Leasing activity is up 50 percent this year and about 470 of the 20,133 properties offered for sale in the multi-county Indianapolis region now advertise a "lease with option to buy," alternative, Flock said, citing listings from the Broker Listing Cooperative.
The terms of such leasing arrangements vary case-by-case. Some people lease their home with the understanding that tenants will eventually purchase the property. Other sellers, however, don't include an obligation to buy and merely lease the property with hopes they'll eventually sell it at a higher price down the road.
"There's a lot of different flavors of how these things are put together," Flock said. "They're all kind of individually tailored to the circumstances."
But rent-to-own setups were virtually unheard of a few years ago, when homeowners had access to easy credit and low interest rates, he said.

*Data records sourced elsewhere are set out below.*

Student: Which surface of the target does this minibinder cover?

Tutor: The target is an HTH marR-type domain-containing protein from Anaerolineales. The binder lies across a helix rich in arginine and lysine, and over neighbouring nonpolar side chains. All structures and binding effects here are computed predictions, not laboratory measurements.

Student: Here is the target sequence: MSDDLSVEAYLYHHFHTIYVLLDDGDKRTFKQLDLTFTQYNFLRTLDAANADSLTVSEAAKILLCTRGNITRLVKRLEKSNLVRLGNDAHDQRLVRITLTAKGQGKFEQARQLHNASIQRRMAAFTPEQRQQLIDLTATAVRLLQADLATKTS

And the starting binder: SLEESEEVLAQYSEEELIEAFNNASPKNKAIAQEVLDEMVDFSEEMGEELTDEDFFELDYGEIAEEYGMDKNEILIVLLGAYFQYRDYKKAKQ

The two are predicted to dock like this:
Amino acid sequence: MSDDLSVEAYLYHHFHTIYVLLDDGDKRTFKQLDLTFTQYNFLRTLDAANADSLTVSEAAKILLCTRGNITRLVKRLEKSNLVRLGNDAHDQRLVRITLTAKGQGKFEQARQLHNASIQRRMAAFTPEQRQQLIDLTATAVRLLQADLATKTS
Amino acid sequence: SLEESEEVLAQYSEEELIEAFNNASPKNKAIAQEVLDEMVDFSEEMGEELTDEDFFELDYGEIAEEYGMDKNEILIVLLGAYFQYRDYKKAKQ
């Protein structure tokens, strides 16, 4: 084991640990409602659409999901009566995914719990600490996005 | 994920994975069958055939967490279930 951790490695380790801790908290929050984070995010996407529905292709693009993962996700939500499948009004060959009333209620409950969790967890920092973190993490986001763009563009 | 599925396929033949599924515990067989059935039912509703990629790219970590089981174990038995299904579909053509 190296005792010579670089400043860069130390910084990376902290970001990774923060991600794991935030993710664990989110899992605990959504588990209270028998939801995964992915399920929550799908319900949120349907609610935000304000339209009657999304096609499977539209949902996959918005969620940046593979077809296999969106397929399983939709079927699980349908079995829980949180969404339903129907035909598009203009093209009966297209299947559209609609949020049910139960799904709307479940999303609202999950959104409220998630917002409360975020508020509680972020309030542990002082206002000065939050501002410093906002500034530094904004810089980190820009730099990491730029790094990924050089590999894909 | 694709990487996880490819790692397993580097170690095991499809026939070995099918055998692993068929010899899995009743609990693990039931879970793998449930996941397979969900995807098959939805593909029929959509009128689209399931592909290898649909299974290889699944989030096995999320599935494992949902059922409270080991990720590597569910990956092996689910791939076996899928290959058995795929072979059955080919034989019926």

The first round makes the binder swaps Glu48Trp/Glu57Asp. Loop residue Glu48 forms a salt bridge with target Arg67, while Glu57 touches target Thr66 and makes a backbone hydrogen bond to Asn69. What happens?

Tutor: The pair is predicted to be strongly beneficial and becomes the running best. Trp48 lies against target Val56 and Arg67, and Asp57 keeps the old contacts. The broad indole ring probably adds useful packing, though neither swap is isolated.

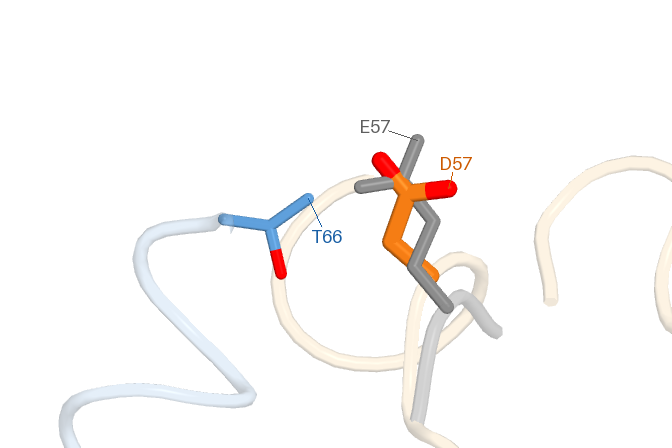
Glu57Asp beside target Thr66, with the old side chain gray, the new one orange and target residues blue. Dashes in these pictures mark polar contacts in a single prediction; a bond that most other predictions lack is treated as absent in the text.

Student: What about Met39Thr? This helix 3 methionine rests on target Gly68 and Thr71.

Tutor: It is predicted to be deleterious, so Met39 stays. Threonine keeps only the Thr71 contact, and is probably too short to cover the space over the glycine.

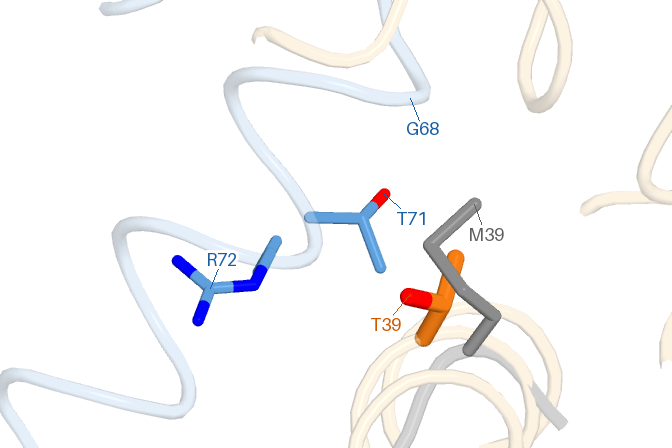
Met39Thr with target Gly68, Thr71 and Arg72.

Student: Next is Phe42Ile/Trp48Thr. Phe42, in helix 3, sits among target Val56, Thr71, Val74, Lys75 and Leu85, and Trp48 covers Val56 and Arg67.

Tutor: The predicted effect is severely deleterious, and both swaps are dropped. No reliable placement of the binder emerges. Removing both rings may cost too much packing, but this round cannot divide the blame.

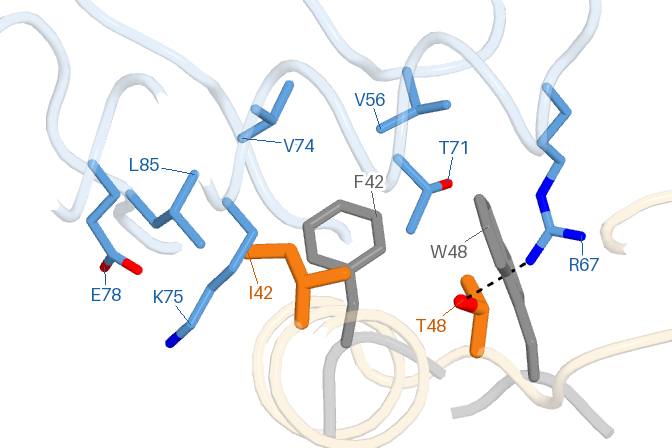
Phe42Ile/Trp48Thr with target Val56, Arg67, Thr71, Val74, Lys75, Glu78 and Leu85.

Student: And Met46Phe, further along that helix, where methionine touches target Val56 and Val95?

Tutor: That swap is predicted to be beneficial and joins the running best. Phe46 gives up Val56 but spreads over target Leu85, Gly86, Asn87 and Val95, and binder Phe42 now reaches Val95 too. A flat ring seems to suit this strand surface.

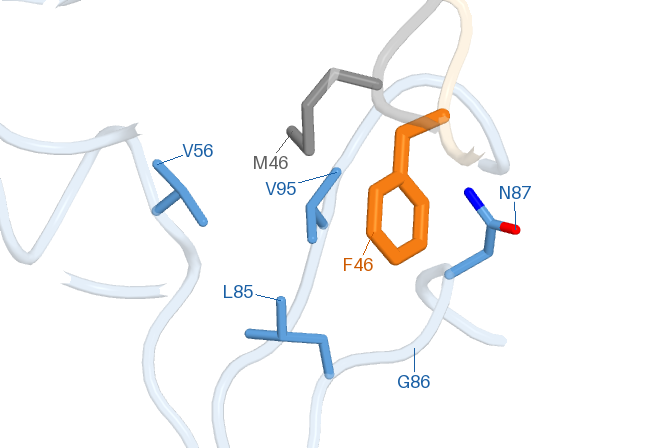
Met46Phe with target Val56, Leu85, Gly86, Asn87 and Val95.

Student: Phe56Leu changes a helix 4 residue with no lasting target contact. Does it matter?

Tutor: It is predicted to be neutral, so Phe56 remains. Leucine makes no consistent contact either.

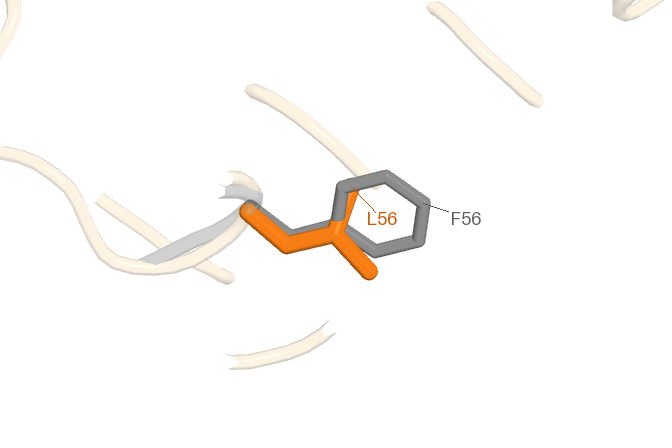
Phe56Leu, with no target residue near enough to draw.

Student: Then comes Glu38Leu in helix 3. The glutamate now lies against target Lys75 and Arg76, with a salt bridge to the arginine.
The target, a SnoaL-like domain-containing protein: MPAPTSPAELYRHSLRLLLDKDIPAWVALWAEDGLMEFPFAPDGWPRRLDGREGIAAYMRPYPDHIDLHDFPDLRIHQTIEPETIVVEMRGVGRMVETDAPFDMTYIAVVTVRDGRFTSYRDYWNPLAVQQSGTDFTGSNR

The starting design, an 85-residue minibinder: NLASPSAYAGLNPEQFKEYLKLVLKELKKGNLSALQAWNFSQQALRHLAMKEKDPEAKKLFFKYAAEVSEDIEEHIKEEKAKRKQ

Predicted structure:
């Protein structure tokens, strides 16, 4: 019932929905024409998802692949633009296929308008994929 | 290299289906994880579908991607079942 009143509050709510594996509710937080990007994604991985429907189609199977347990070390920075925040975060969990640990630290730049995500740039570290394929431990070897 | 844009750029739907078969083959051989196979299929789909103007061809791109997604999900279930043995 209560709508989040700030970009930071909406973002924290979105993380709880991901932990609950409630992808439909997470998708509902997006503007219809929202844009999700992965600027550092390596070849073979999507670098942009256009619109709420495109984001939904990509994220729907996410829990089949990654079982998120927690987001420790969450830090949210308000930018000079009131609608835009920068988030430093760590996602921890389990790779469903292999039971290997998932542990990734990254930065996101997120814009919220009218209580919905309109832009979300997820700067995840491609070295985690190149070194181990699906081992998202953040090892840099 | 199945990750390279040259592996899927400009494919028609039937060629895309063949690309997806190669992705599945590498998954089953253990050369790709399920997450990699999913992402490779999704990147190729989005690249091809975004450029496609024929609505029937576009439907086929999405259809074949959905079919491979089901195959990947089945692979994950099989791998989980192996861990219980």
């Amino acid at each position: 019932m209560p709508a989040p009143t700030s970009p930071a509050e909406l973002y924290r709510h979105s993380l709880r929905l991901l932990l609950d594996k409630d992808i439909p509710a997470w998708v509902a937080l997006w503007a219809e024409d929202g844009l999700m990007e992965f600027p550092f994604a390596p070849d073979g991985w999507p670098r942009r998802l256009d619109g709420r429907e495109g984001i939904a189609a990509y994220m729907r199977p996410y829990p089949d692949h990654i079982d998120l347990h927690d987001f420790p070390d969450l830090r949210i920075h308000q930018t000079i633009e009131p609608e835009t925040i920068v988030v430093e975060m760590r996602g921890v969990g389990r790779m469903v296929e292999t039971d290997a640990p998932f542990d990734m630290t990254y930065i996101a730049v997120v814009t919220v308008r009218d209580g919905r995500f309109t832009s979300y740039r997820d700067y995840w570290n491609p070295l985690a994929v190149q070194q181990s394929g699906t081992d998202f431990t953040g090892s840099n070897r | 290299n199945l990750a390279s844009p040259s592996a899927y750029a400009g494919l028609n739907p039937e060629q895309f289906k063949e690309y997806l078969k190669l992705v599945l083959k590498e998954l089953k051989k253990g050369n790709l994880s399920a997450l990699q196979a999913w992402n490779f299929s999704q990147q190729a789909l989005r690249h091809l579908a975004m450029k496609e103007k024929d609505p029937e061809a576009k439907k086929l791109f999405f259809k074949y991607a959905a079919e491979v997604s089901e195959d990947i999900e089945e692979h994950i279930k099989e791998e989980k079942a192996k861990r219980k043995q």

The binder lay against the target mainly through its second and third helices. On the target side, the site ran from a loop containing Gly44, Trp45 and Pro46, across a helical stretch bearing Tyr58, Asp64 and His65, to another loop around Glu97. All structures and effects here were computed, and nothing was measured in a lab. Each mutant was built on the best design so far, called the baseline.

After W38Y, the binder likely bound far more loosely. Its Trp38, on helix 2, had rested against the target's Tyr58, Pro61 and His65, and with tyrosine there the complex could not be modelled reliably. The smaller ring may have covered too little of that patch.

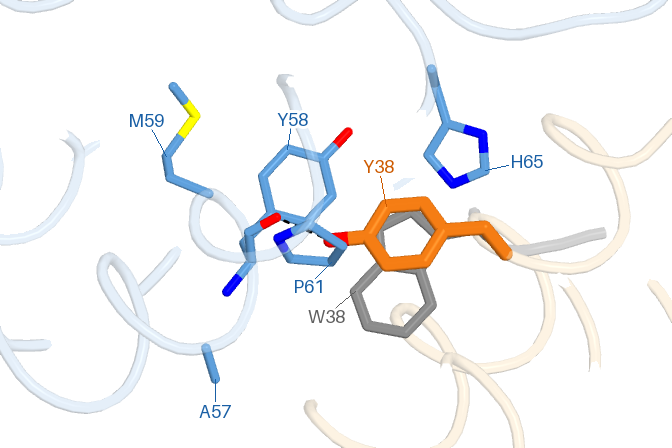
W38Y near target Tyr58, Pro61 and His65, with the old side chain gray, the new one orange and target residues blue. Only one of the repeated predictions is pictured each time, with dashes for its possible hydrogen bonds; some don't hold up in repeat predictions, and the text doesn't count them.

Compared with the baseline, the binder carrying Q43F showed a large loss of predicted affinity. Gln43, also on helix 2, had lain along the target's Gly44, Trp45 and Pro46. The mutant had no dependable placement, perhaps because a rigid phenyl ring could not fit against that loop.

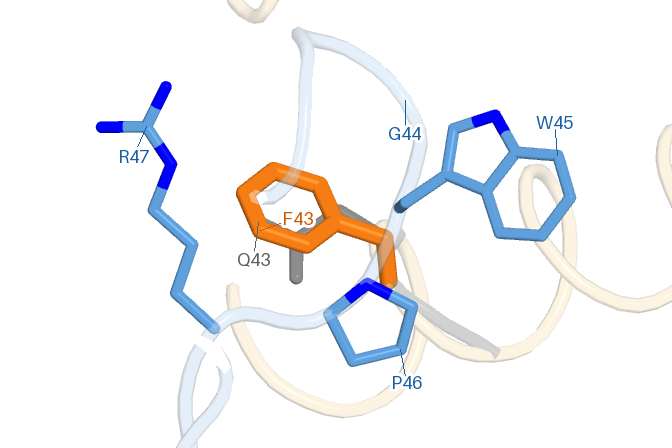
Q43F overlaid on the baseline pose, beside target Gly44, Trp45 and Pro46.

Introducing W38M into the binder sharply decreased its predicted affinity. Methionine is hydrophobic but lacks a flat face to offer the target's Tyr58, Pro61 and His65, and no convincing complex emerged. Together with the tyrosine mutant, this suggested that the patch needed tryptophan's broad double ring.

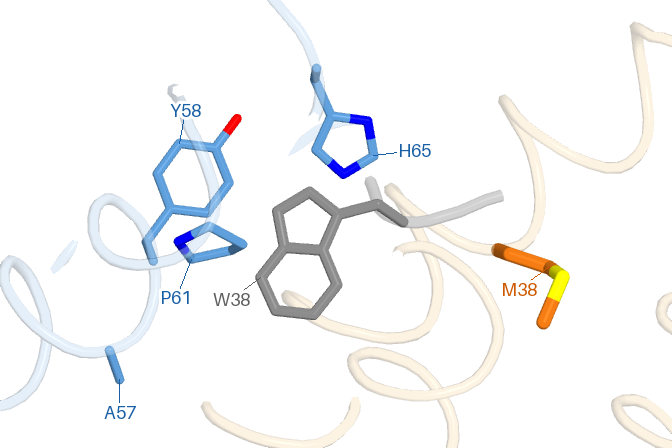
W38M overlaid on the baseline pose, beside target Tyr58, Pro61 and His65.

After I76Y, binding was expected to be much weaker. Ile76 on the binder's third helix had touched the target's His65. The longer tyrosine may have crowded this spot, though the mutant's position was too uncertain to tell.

Now, with the market tightening, some cash-strapped consumers see lease-to-own arrangements as attractive.
Potential home buyers who can't afford a down payment, for instance, may be able to lease their desired property until the market stabilizes and they can purchase it outright.
Sellers, for their part, can set up a lease arrangement to earn income and fill properties that would otherwise sit vacant.
"It's a way of obtaining some cash flow, covering some debt," Flock said. "Owners who haven't had any luck finding a buyer are going to look to the rental option to get through this crazy market we're in."
But lease-to-own arrangements carry their share of risks, too.
Sellers, for instance, could see the value of their home decline if the lease tenants don't properly care for the property, said John T. Creamer of Century 21 Scheetz. Leasing arrangements also only serve as a temporary "financial Band Aid," that doesn't solve the homeowner's goal of ultimately selling the property, he said.
"Leasing is always a last resort," he said. "It's always a better deal for the tenant than the lessor."